Very early Saturday morning, I got a new roommate, Dave. He was a really cool guy with a serious prostate infection that had sent him into a super high temperature. A bus driver for the Hartford transit system, he was a divorced father of two, still friendly with his ex and a love outdoor activities and food…and a frustration with the hospital system.
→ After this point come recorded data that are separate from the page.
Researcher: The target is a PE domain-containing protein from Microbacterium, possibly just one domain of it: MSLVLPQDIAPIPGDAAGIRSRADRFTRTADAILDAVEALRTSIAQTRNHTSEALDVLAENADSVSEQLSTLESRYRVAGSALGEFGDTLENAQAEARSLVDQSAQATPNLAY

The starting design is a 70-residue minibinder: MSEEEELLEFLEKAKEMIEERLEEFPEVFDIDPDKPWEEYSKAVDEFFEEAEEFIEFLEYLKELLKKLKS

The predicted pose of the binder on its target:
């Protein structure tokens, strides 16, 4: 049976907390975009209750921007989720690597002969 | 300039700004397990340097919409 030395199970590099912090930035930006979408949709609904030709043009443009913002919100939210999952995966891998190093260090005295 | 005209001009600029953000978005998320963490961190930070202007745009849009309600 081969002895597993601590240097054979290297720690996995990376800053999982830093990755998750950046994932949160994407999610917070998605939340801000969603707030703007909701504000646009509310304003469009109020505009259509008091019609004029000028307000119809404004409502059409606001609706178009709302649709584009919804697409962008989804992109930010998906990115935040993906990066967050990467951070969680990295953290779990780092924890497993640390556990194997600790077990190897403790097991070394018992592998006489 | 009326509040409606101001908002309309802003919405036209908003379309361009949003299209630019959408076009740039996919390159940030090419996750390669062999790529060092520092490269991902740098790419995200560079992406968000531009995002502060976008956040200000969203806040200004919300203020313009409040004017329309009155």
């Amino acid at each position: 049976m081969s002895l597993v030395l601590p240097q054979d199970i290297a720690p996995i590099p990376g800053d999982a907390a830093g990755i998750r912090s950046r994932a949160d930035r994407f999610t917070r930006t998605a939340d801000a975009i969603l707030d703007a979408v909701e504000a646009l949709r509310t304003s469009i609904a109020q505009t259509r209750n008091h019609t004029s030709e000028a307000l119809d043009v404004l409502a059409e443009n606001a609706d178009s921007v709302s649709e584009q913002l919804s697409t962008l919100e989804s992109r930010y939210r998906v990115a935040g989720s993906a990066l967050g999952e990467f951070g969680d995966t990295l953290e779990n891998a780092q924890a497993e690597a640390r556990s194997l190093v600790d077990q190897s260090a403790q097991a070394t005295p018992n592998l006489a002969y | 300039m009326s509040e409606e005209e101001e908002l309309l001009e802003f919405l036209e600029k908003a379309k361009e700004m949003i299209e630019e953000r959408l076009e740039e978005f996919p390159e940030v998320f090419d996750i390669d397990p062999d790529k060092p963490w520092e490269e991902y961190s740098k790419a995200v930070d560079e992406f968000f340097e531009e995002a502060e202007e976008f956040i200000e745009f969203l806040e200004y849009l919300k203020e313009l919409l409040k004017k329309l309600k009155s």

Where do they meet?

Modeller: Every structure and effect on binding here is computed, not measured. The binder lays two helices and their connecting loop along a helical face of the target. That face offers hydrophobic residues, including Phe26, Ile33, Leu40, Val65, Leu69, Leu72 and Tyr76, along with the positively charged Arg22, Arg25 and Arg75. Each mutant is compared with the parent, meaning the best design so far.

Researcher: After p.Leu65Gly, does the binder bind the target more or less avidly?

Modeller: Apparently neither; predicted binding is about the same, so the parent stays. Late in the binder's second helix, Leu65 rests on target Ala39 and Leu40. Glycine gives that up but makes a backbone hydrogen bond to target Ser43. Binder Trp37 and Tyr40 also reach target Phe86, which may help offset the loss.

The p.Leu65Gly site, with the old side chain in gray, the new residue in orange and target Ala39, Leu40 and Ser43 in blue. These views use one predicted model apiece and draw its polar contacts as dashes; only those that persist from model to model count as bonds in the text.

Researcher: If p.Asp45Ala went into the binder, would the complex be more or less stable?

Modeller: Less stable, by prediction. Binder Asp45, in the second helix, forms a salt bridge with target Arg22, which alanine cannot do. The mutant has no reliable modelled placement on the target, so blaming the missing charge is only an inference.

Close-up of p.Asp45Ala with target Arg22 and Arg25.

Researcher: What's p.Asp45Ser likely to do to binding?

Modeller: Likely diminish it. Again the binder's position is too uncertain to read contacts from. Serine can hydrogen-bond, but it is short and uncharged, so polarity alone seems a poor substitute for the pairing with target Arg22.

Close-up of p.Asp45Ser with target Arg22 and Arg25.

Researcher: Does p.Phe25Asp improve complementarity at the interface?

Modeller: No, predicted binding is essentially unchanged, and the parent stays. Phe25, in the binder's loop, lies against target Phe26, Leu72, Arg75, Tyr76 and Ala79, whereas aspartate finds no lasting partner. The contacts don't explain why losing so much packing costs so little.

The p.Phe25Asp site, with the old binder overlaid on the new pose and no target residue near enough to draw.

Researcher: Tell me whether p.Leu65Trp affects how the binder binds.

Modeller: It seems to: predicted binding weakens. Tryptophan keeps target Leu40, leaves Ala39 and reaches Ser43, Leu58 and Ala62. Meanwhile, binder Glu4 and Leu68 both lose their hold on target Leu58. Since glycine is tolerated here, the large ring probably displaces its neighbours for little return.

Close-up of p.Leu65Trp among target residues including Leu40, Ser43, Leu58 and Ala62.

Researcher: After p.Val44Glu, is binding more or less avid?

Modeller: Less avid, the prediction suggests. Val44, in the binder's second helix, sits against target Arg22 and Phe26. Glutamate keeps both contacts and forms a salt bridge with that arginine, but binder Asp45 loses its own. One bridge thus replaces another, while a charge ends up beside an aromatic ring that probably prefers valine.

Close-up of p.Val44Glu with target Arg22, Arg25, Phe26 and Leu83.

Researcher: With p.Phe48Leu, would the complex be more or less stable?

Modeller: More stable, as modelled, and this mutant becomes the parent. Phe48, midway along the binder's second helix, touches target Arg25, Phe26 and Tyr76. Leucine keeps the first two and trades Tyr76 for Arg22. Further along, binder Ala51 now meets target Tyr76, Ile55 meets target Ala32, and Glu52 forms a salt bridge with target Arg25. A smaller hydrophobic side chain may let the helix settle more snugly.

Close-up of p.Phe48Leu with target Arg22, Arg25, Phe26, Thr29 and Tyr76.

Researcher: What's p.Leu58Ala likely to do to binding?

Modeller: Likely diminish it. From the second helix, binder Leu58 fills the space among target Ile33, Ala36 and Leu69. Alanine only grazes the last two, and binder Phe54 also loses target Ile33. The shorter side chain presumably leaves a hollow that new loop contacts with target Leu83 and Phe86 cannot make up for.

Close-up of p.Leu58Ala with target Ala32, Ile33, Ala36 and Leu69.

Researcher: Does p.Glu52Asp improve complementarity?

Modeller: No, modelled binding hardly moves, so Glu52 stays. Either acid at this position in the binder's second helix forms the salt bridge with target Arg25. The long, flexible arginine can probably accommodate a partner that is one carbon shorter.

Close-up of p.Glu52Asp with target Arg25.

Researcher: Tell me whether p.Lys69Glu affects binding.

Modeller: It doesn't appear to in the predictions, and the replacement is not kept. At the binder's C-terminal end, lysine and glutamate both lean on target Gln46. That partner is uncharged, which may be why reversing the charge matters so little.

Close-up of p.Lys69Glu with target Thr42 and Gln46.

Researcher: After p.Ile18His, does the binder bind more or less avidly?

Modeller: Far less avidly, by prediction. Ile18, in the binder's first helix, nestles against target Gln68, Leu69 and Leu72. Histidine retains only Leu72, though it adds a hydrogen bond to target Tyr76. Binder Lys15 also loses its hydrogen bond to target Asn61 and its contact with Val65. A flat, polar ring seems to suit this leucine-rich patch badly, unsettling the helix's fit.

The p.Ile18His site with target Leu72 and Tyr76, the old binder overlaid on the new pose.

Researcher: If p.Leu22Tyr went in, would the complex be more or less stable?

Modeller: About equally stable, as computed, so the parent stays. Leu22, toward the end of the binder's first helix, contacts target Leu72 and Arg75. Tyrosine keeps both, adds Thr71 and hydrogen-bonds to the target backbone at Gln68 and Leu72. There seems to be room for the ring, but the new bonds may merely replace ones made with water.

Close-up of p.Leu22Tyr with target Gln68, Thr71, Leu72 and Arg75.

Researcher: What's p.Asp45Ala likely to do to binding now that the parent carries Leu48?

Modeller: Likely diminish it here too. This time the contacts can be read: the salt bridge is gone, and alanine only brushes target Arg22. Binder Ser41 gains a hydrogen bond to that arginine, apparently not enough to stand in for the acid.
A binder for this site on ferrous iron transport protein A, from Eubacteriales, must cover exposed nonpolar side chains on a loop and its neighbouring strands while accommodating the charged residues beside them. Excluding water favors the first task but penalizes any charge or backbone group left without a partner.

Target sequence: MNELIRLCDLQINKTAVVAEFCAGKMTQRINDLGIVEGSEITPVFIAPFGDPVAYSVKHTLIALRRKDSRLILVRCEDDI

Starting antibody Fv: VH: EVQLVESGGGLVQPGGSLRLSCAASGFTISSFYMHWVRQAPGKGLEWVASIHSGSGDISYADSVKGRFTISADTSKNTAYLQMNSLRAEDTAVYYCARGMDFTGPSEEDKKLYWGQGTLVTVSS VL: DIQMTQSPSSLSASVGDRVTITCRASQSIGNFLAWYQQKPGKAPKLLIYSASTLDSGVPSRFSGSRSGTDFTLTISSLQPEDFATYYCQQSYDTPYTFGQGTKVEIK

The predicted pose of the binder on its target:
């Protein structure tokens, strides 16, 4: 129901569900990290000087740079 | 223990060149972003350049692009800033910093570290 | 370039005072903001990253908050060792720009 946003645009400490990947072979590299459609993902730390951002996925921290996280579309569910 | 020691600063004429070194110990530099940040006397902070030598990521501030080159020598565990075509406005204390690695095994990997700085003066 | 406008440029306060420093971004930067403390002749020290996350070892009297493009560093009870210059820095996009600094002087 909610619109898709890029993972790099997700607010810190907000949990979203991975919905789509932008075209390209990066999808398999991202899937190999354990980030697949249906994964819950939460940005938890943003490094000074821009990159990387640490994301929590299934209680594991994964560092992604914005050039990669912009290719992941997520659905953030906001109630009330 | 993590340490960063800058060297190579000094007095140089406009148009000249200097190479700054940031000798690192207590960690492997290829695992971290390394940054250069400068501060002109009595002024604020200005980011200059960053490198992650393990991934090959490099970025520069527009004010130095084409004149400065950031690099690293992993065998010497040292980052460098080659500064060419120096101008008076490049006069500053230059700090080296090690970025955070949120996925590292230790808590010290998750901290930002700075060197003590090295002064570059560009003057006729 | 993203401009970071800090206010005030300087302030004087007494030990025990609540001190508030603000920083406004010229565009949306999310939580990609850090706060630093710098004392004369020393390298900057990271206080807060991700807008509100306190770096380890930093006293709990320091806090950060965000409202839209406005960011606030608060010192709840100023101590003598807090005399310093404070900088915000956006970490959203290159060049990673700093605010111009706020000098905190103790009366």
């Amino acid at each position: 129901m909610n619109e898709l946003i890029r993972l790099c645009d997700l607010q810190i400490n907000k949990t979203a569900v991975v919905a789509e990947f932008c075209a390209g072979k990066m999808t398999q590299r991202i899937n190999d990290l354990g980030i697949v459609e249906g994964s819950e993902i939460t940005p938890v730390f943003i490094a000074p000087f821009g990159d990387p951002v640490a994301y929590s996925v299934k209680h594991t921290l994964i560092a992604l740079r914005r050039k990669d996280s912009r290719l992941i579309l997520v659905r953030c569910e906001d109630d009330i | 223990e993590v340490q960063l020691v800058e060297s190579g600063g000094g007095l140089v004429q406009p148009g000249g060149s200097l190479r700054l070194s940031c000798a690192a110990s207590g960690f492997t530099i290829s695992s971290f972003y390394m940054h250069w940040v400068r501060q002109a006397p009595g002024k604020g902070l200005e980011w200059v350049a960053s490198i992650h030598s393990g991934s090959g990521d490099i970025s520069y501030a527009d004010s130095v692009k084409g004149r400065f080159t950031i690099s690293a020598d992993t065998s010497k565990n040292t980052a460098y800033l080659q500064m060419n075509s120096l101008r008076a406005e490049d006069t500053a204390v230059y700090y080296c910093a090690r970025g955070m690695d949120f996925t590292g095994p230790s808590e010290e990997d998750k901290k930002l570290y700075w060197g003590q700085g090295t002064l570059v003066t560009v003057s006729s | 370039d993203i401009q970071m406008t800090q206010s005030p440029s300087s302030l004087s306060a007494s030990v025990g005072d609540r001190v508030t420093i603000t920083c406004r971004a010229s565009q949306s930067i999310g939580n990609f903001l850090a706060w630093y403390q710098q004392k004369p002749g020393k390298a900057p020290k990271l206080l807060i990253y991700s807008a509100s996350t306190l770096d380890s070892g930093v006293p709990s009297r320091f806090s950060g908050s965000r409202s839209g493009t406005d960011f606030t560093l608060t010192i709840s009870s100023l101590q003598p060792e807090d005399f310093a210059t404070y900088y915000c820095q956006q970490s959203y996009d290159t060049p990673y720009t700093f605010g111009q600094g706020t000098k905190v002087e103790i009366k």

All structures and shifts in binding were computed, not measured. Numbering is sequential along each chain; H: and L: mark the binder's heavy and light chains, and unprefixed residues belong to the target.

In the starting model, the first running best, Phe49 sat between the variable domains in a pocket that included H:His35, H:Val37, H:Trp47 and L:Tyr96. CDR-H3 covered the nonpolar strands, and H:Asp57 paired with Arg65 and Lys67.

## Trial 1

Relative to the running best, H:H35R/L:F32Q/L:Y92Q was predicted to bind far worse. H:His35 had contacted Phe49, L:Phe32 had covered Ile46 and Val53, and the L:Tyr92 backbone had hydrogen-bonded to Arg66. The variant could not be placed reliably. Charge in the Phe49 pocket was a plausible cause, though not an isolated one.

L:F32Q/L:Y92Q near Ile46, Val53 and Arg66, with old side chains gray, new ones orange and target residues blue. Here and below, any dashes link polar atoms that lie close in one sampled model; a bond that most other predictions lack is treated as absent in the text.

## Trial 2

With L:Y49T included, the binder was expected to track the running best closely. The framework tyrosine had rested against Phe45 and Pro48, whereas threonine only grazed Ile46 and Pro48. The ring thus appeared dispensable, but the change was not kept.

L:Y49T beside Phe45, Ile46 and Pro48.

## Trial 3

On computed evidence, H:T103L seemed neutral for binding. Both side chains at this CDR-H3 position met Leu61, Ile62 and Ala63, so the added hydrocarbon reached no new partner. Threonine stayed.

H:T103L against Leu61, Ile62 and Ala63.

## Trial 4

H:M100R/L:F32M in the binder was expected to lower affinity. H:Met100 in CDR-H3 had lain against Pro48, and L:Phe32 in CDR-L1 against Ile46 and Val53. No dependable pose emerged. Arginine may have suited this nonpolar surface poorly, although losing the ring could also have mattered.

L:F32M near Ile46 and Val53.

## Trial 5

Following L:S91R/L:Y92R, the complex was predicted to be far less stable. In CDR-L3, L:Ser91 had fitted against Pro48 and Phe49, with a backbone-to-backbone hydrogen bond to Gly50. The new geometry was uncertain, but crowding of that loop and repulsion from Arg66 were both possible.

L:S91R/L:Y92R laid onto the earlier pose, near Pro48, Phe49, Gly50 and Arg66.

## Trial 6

When my doctors came in during the morning they gave us unexpected news; we could be released – right then! One problem, we had nowhere to go. Based on what we’d been told, we’d made our reservations for the residence hotel in Manchester starting Sunday. Wife went to work (she’s become a master at playing the ‘he’s an organ donor’ card. The hotel said they could get us into a smoking room for one night and then put us in our non-smoking room starting Sunday. Somehow she got this upgraded to a non-smoking two room suite that we were able to stay in until Thursday for the same price as we originally quoted.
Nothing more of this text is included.